Source data
══════════

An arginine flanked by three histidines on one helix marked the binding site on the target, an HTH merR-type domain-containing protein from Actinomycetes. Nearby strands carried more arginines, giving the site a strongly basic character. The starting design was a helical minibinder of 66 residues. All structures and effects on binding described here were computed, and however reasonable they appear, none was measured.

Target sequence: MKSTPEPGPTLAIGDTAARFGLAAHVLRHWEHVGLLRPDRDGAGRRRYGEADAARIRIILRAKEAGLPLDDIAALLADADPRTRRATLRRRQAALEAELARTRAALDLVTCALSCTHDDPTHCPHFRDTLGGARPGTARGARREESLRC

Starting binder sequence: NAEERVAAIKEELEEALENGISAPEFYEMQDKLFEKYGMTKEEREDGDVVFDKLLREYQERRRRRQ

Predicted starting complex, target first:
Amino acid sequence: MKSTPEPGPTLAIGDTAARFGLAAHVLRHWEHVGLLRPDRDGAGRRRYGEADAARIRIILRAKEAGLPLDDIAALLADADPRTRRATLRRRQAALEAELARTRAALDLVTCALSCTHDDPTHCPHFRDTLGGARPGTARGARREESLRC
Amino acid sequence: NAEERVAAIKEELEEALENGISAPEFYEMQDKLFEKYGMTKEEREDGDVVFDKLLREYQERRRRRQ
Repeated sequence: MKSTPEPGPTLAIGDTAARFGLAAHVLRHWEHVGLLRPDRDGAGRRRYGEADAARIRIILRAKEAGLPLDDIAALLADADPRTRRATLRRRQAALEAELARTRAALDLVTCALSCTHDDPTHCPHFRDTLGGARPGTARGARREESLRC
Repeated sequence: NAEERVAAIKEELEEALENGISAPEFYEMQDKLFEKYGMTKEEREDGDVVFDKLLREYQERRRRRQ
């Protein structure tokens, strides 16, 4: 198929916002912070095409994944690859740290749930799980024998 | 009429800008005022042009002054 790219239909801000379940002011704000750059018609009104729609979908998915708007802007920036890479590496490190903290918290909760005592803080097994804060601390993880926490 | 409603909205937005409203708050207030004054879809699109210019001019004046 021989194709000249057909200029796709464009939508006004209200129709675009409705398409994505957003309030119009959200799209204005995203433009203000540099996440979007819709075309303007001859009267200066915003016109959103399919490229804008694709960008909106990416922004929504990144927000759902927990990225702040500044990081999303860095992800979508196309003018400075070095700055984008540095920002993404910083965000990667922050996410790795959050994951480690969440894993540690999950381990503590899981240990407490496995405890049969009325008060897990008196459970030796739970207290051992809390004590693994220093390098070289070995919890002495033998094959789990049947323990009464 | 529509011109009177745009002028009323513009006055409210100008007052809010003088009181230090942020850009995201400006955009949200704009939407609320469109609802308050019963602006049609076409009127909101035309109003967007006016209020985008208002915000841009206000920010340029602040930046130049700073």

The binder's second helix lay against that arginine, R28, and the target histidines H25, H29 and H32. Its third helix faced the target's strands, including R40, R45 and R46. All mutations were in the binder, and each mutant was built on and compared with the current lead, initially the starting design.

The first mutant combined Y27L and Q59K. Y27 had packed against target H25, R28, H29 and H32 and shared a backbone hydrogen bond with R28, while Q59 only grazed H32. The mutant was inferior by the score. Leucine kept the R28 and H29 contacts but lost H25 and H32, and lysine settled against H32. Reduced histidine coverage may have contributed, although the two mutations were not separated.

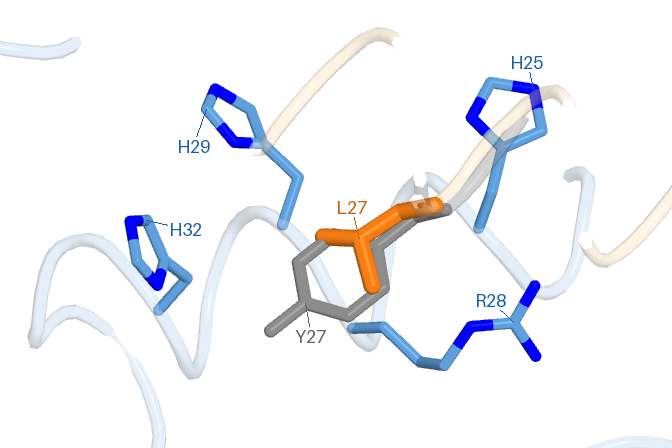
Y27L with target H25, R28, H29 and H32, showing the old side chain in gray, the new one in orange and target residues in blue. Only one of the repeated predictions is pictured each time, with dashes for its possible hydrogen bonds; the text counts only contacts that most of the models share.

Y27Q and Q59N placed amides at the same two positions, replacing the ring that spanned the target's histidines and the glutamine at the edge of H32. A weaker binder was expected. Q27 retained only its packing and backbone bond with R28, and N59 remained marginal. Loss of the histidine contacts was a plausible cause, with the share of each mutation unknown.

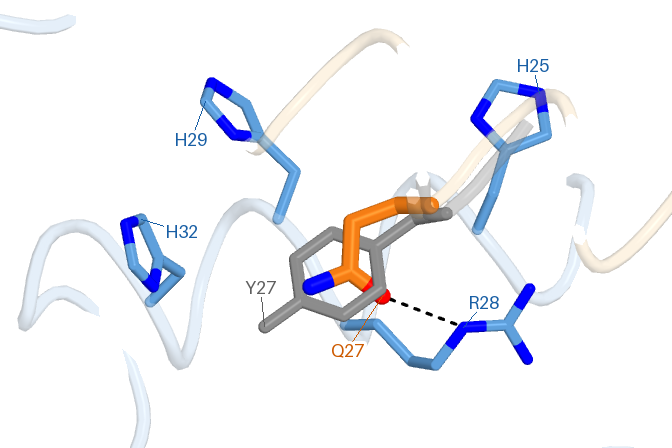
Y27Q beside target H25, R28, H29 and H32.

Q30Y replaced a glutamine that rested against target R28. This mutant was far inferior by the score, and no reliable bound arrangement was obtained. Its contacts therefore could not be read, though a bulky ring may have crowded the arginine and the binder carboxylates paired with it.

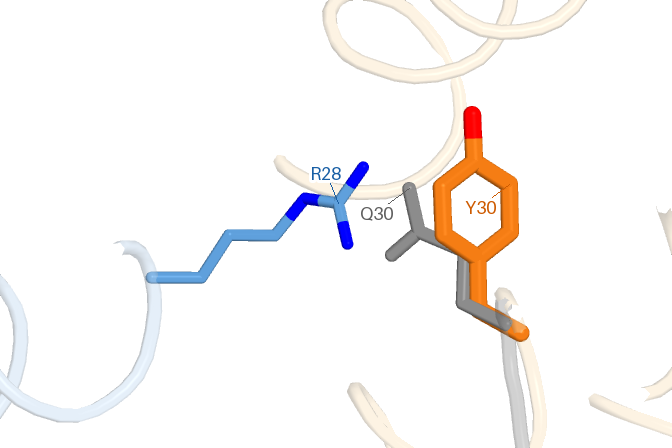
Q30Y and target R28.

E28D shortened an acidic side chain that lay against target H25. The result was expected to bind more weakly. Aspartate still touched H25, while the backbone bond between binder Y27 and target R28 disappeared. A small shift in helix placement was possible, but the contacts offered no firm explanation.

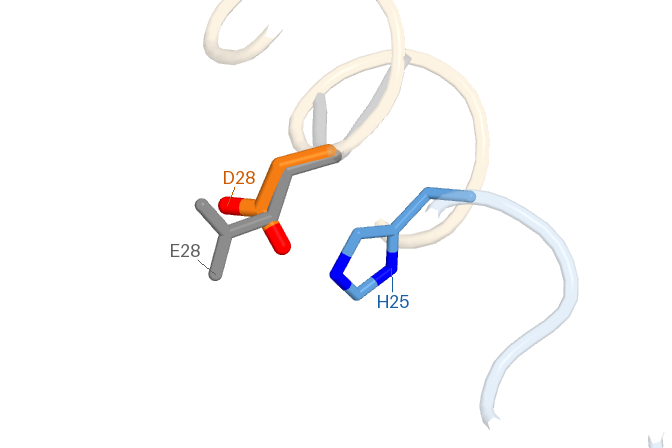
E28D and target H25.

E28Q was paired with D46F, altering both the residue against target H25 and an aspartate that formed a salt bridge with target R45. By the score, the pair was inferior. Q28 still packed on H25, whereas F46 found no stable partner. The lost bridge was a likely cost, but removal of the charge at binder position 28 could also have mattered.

══════════

PROBLEM TO SOLVE:
Each entry above is to be restated exactly, without its images.

REPLY:
An arginine flanked by three histidines on one helix marked the binding site on the target, an HTH merR-type domain-containing protein from Actinomycetes. Nearby strands carried more arginines, giving the site a strongly basic character. The starting design was a helical minibinder of 66 residues. All structures and effects on binding described here were computed, and however reasonable they appear, none was measured.

Target sequence: MKSTPEPGPTLAIGDTAARFGLAAHVLRHWEHVGLLRPDRDGAGRRRYGEADAARIRIILRAKEAGLPLDDIAALLADADPRTRRATLRRRQAALEAELARTRAALDLVTCALSCTHDDPTHCPHFRDTLGGARPGTARGARREESLRC

Starting binder sequence: NAEERVAAIKEELEEALENGISAPEFYEMQDKLFEKYGMTKEEREDGDVVFDKLLREYQERRRRRQ

Predicted starting complex, target first:
Amino acid sequence: MKSTPEPGPTLAIGDTAARFGLAAHVLRHWEHVGLLRPDRDGAGRRRYGEADAARIRIILRAKEAGLPLDDIAALLADADPRTRRATLRRRQAALEAELARTRAALDLVTCALSCTHDDPTHCPHFRDTLGGARPGTARGARREESLRC
Amino acid sequence: NAEERVAAIKEELEEALENGISAPEFYEMQDKLFEKYGMTKEEREDGDVVFDKLLREYQERRRRRQ
Repeated sequence: MKSTPEPGPTLAIGDTAARFGLAAHVLRHWEHVGLLRPDRDGAGRRRYGEADAARIRIILRAKEAGLPLDDIAALLADADPRTRRATLRRRQAALEAELARTRAALDLVTCALSCTHDDPTHCPHFRDTLGGARPGTARGARREESLRC
Repeated sequence: NAEERVAAIKEELEEALENGISAPEFYEMQDKLFEKYGMTKEEREDGDVVFDKLLREYQERRRRRQ
């Protein structure tokens, strides 16, 4: 198929916002912070095409994944690859740290749930799980024998 | 009429800008005022042009002054 790219239909801000379940002011704000750059018609009104729609979908998915708007802007920036890479590496490190903290918290909760005592803080097994804060601390993880926490 | 409603909205937005409203708050207030004054879809699109210019001019004046 021989194709000249057909200029796709464009939508006004209200129709675009409705398409994505957003309030119009959200799209204005995203433009203000540099996440979007819709075309303007001859009267200066915003016109959103399919490229804008694709960008909106990416922004929504990144927000759902927990990225702040500044990081999303860095992800979508196309003018400075070095700055984008540095920002993404910083965000990667922050996410790795959050994951480690969440894993540690999950381990503590899981240990407490496995405890049969009325008060897990008196459970030796739970207290051992809390004590693994220093390098070289070995919890002495033998094959789990049947323990009464 | 529509011109009177745009002028009323513009006055409210100008007052809010003088009181230090942020850009995201400006955009949200704009939407609320469109609802308050019963602006049609076409009127909101035309109003967007006016209020985008208002915000841009206000920010340029602040930046130049700073």

The binder's second helix lay against that arginine, R28, and the target histidines H25, H29 and H32. Its third helix faced the target's strands, including R40, R45 and R46. All mutations were in the binder, and each mutant was built on and compared with the current lead, initially the starting design.

The first mutant combined Y27L and Q59K. Y27 had packed against target H25, R28, H29 and H32 and shared a backbone hydrogen bond with R28, while Q59 only grazed H32. The mutant was inferior by the score. Leucine kept the R28 and H29 contacts but lost H25 and H32, and lysine settled against H32. Reduced histidine coverage may have contributed, although the two mutations were not separated.

Y27L with target H25, R28, H29 and H32, showing the old side chain in gray, the new one in orange and target residues in blue. Only one of the repeated predictions is pictured each time, with dashes for its possible hydrogen bonds; the text counts only contacts that most of the models share.

Y27Q and Q59N placed amides at the same two positions, replacing the ring that spanned the target's histidines and the glutamine at the edge of H32. A weaker binder was expected. Q27 retained only its packing and backbone bond with R28, and N59 remained marginal. Loss of the histidine contacts was a plausible cause, with the share of each mutation unknown.

Y27Q beside target H25, R28, H29 and H32.

Q30Y replaced a glutamine that rested against target R28. This mutant was far inferior by the score, and no reliable bound arrangement was obtained. Its contacts therefore could not be read, though a bulky ring may have crowded the arginine and the binder carboxylates paired with it.

Q30Y and target R28.

E28D shortened an acidic side chain that lay against target H25. The result was expected to bind more weakly. Aspartate still touched H25, while the backbone bond between binder Y27 and target R28 disappeared. A small shift in helix placement was possible, but the contacts offered no firm explanation.

E28D and target H25.

E28Q was paired with D46F, altering both the residue against target H25 and an aspartate that formed a salt bridge with target R45. By the score, the pair was inferior. Q28 still packed on H25, whereas F46 found no stable partner. The lost bridge was a likely cost, but removal of the charge at binder position 28 could also have mattered.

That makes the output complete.